但是我多次测试之后还是无法执行,可能是因为账户权限限制导致(另外学校超算的SHELL为什么是tcsh而不是bash啊orz),就只能手动用setenv命令执行了

setenv PATH "<desired_prefix>/bin"
setenv PATH <desired_prefix>/bin:$PATH

之后就成功了,缺点是估计下次使用conda命令时要重新手动执行一下这个命令。然后创建一个名字为mp的环境,在里面安装meep。这里的mp可以是任意名字的

conda create -n mp -c chogan -c conda-forge pymeep

然后就是漫长的安装过程了。安装好之后突然跳出这么一个错误:

Exception('No compatible shell found!')

没有管,继续

conda activate mp

结果报错了!提示用conda init来指定shell。
看来是SHELL的选择问题,只能手动来了,为了方便,我选择tcsh,所以输入

conda init tcsh
exec /bin/tcsh -l

然后激活mp这个环境

conda activate mp

没有报错,并且目录前显示(mp),说明激活成功!!之后就应该可以使用了,但是为了方便使用,直接装一个Jupyter比较好,这里我也是参考官方的文档https://jupyter.org/install

在这个miniconda的目录下执行:

conda install -c conda-forge jupyterlab

之后就是漫长的安装与等待,有时会提示让升级conda的版本,这个是可以忽略的jupyterlab是jupyter notebook的下一代产品(替代品),因此我也就不安装jupyter notebook了。虽然也可以用pip命令来安装,但是要配置PATH太过复杂了所以就用conda命令了。在安装完之后,执行:

jupyter lab

就会跳出一个浏览器窗口,在里面可以使用jupyter lab了。

但是,在使用时发现找不到包!!可是conda list是有包的!
于是

conda search pymeep

返回

Loading channels: done
No match found for: pymeep. Search: *pymeep*

PackagesNotFoundError: The following packages are not available from current cha                                                                      nnels:

  - pymeep

Current channels:

  - https://repo.anaconda.com/pkgs/main/linux-64
  - https://repo.anaconda.com/pkgs/main/noarch
  - https://repo.anaconda.com/pkgs/r/linux-64
  - https://repo.anaconda.com/pkgs/r/noarch

To search for alternate channels that may provide the conda package you're
looking for, navigate to

    https://anaconda.org

and use the search bar at the top of the page.

解决方法是配置一下conda,输入

conda config --append channels conda-forge

这个时候

python -c 'import meep'

就不会报错了,说明总体上是安装成功了,且能运行。但是可能会有其他问题,如

AttributeError: module 'meep' has no attribute 'Vector3'

但是我用同样的方法在虚拟机上安装,跑同样的代码就没有出现这个问题。很可能是超算上python版本的问题。不过总体上这个安装方法是正确的,跑一些简单代码还是可以的。至于一些错误的解决方法之后会更新。
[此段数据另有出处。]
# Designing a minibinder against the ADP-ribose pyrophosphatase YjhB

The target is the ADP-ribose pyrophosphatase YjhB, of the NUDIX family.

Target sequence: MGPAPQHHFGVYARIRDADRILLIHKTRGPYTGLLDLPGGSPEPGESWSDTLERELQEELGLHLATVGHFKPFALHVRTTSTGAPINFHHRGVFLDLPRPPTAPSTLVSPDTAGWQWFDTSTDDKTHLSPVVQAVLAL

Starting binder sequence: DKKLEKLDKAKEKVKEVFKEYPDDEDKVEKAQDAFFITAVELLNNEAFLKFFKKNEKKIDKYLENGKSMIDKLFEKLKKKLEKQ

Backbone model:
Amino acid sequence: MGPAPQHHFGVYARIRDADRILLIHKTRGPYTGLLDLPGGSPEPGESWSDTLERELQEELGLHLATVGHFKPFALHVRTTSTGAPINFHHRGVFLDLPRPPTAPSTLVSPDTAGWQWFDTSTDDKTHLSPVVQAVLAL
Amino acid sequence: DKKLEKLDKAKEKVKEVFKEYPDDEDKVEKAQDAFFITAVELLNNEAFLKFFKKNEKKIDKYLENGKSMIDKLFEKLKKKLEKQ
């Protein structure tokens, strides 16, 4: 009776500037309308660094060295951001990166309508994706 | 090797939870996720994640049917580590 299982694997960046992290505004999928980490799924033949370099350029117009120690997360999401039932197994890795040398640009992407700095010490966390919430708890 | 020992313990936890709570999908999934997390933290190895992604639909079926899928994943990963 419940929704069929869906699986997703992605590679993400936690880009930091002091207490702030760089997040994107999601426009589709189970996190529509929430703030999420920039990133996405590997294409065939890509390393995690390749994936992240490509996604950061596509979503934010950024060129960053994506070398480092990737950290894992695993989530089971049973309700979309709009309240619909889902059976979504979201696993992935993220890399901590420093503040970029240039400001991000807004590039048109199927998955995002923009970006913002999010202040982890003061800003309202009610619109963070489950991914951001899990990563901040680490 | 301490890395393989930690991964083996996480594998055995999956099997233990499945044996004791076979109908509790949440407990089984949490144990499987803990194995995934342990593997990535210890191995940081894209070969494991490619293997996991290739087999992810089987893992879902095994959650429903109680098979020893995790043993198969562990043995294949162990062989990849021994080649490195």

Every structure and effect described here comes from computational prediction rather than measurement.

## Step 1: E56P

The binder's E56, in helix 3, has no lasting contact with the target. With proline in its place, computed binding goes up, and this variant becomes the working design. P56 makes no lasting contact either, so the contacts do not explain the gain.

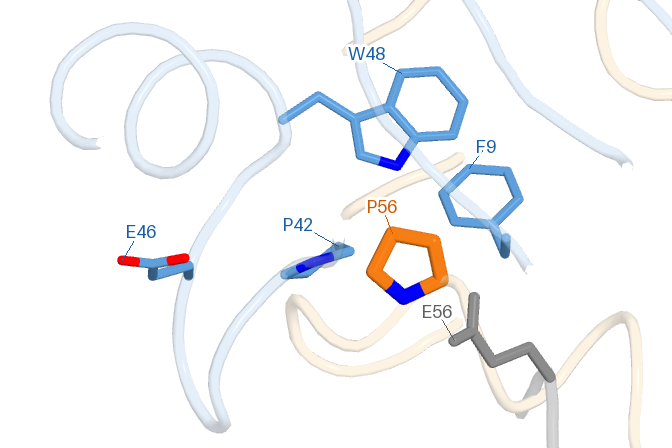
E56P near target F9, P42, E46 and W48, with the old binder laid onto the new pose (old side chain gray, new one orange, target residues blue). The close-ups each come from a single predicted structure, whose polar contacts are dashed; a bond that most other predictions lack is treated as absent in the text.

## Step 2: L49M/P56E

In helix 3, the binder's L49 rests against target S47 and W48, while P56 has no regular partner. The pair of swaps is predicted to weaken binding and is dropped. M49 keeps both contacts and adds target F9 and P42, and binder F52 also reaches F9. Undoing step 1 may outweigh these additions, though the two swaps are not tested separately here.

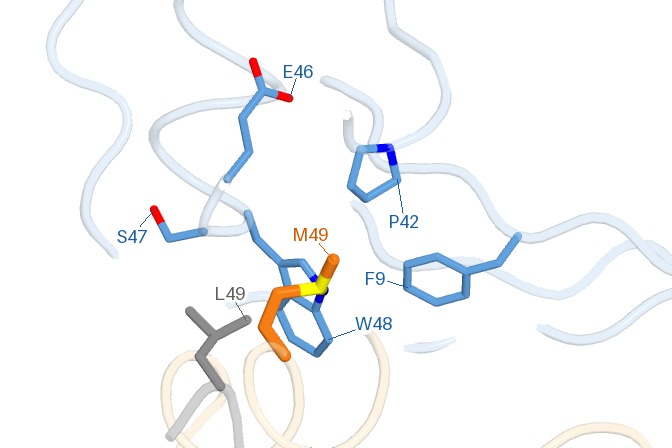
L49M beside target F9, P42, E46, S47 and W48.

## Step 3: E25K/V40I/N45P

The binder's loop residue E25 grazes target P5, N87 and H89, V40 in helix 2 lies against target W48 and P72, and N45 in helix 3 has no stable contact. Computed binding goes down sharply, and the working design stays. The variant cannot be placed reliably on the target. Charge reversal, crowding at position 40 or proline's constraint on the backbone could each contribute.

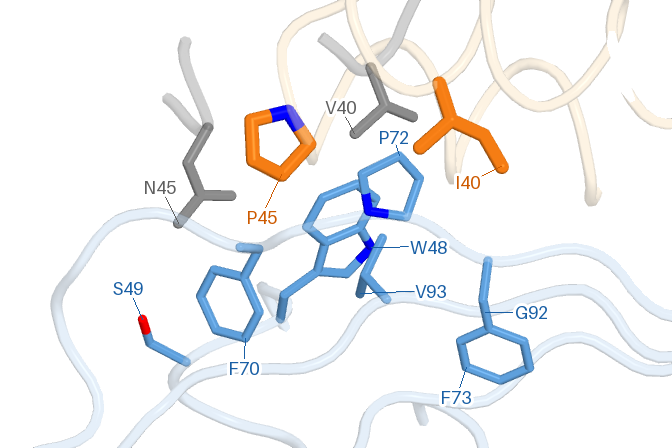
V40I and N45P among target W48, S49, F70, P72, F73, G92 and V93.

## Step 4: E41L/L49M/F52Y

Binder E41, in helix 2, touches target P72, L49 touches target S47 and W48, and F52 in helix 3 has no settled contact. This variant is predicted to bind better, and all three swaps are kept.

不过终究还是要用的,所以我尝试在工作站(DELL PowerEdge T620)上通过安装Linux for Windows 然后用上述方法进行安装,毕竟这个工作站的配置也不算低了,勉强能用。虽然因为不知名原因IEER1的问题一直解决不了(即使毫无大碍)。

关于WSL的安装与设置方法我是参考这里来弄的:https://zhuanlan.zhihu.com/p/61542198

开启Ubuntu之后先对vim进行美化,毕竟是要给老板展示装逼用的….具体的就不说了,代码如下:

mkdir .vim
cd .vim
git clone https://github.com/tomasr/molokai.git
cp -rf molokai/colors/ ./colors
vim vimrc

打开vim之后添加如下代码,然后:wq退出

colorscheme molokai

之后创建一个meep文件夹,然后安装miniconda,由于这里的shell是默认bash的,因此直接copy很酸爽。命令依次如下:

mkdir meep
wget https://repo.continuum.io/miniconda/Miniconda3-latest-Linux-x86_64.sh -O miniconda.sh
bash miniconda.sh -b -p miniconda   //这里我解压到miniconda文件夹里
export PATH=/root/meep/miniconda/bin:$PATH  //设置PATH变量

之后就是安装meep的步骤了,和上述方法也是完全一样的。命令依次如下:

conda create -n mp -c chogan -c conda-forge pymeep //创建名为mp的虚拟环境以安装pymeep包
conda init bash  //配置shell
exec /bin/bash  //配置shell
conda activate mp //激活环境

之后我在该环境下安装jupyterlab

conda install -c conda-forge jupyterlab

但是在打开jupyterlab的时候出现报错

 Running as root is not recommended. Use --allow-root to bypass.

解决方法是:

jupyter notebook --generate-config --allow-root

然后vim生成的配置文件,之后

#c.NotebookApp.allow_root = False  //去掉#,并修改成True即可解决root权限运行的问题

为了啊wsl当中合理使用不报错,最好是使用这个命令然后手动复制地址到浏览器!

jupyter-notebook --no-browser

但是配置之后,meep还是无法正常使用orz…这里做一个统计,在超算,个人电脑的虚拟机上用上述方法安装,都是成功并且能跑一些简单代码的。而在工作站wsl上是不成功的…我放弃了…
但是!!!!在我重新创建了一个虚拟环境之后,所有指令又都能用了!!!一切又都正常了!!!!真是搞不懂啊!!!但好歹是成功了!!